The haematological profiles of 119 HIV-infected women and their neonates with highly active antiretroviral regimens (HAART) in pregnancy including or not zidovudine (ZDV) were investigated. Three groups were compared: 1) women who started ZDV-lamivudine (3TC)-based HAART during pregnancy (ZDVs, n = 60); 2) women on ZDV-3TC-based HAART from conception (ZDVc, n = 18); 3) women on ZDV-free HAART from conception (ZDVf, n = 41).
At the beginning of pregnancy, haemoglobin levels were similar in the three groups. By week 36 compared to baseline, haemoglobin levels had a significantly greater decrease in ZDVf women compared to ZDVs women (ZDVf: -2.03 g/dl; ZDVs: -1.36 g/dl, p = 0.036). A similar trend was observed for occurrence of maternal anaemia at 36 weeks. Newborns with no prenatal ZDV exposure had significantly higher haemoglobin levels at birth (ZDVf: 16.1 ± 1.4 g/dl, ZDVs: 14.3 ± 2.0 g/dl; ZDVc: 14.6 ± 2.4 g/dl, p = 0.044 and 0.003, respectively).
Half of ZDV-unexposed mothers had anaemia at the end of pregnancy, but their neonates had normal haemoglobin levels.

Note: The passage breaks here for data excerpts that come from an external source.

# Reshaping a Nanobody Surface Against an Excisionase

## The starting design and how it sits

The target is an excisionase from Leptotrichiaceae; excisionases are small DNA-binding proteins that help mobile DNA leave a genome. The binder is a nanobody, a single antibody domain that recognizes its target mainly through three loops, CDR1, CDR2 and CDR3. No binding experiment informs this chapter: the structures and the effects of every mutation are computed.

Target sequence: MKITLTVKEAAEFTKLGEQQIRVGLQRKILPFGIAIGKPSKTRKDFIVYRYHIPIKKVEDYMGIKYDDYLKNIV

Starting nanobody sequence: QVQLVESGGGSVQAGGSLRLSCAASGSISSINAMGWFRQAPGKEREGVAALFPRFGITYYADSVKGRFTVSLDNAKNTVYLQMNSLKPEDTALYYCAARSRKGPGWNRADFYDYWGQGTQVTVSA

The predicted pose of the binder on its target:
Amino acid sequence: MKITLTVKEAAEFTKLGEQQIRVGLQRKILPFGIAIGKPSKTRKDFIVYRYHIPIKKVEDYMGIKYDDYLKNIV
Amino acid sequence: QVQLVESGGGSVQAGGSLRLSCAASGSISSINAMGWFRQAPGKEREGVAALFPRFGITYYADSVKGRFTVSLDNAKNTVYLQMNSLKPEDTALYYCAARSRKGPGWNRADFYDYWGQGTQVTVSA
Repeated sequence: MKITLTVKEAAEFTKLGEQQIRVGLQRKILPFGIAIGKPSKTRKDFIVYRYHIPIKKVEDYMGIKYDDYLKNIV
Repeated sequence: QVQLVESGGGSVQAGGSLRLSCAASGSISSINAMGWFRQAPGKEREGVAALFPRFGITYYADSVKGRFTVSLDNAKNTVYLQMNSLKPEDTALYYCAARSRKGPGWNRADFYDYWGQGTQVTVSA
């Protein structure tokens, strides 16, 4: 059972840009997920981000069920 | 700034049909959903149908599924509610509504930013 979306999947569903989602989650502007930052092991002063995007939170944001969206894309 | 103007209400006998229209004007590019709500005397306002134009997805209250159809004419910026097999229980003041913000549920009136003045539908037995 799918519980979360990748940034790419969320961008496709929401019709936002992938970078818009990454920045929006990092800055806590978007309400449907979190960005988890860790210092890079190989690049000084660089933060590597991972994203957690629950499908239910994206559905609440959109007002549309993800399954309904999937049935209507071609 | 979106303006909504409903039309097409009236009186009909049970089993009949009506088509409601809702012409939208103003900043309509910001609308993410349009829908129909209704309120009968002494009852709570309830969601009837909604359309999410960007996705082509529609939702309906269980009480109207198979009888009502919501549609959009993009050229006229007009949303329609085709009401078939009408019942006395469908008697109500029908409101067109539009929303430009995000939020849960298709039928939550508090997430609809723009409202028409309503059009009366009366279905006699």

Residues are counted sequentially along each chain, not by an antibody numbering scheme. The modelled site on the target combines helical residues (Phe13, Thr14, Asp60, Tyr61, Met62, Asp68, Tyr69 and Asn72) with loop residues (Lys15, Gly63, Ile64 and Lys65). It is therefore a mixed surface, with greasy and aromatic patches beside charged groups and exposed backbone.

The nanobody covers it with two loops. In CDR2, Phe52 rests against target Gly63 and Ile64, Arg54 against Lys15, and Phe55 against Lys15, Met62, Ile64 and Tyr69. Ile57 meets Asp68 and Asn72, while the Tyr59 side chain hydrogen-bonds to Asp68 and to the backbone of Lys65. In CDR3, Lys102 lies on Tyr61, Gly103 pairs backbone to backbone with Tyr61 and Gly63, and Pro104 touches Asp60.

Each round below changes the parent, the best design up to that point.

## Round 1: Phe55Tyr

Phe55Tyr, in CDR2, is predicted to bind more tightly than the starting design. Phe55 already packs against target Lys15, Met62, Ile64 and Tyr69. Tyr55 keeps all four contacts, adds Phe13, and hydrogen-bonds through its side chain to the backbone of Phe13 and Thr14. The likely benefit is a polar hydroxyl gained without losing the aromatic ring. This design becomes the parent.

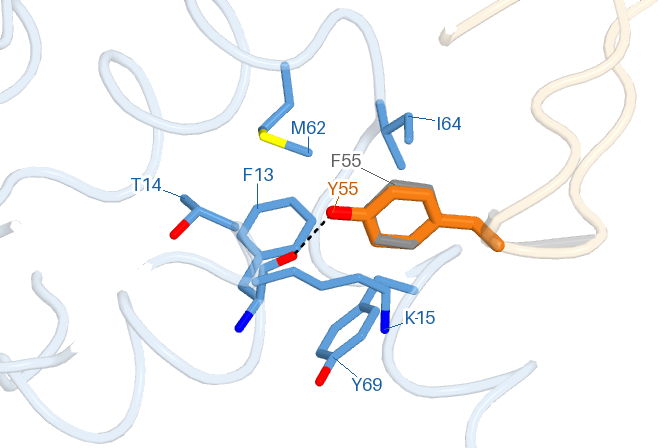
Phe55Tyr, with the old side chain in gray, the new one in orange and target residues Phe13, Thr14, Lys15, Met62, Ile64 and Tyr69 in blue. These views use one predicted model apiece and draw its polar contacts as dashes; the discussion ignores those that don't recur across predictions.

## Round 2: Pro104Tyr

ZDV initiation was associated with a lower occurrence of maternal anaemia during the third trimester and decreased haemoglobin levels in the newborns. We hypothesize that foetal iron requirements could represent a major determinant of maternal anaemia at the end of pregnancy.
尽管无齐多夫定方案在妊娠期间越来越多地被应用,但它们对母亲和新生儿的血液学影响尚不完全明确。
研究了 119 例接受高效抗逆转录病毒治疗(HAART)的 HIV 感染孕妇及其新生儿的血液学特征,这些孕妇的 HAART 方案包括或不包括齐多夫定(ZDV)。比较了三组:1)在妊娠期间开始 ZDV-拉米夫定(3TC)为基础的 HAART 的妇女(ZDVs,n=60);2)从受孕开始即接受 ZDV-3TC 为基础的 HAART 的妇女(ZDVc,n=18);3)从受孕开始即接受无 ZDV 的 HAART 的妇女(ZDVf,n=41)。
在妊娠开始时,三组的血红蛋白水平相似。与基线相比,在第 36 周时,ZDVf 组妇女的血红蛋白水平下降幅度明显大于 ZDVs 组(ZDVf:-2.03 g/dl;ZDVs:-1.36 g/dl,p=0.036)。在 36 周时,母体贫血的发生率也出现了类似的趋势。未接受产前 ZDV 暴露的新生儿出生时的血红蛋白水平明显较高(ZDVf:16.1±1.4 g/dl,ZDVs:14.3±2.0 g/dl;ZDVc:14.6±2.4 g/dl,p=0.044 和 0.003)。
一半的 ZDV 未暴露母亲在妊娠末期患有贫血,但她们的新生儿血红蛋白水平正常。ZDV 的起始治疗与妊娠晚期母体贫血的发生率较低以及新生儿的血红蛋白水平下降有关。我们假设胎儿的铁需求可能是妊娠末期母体贫血的一个主要决定因素。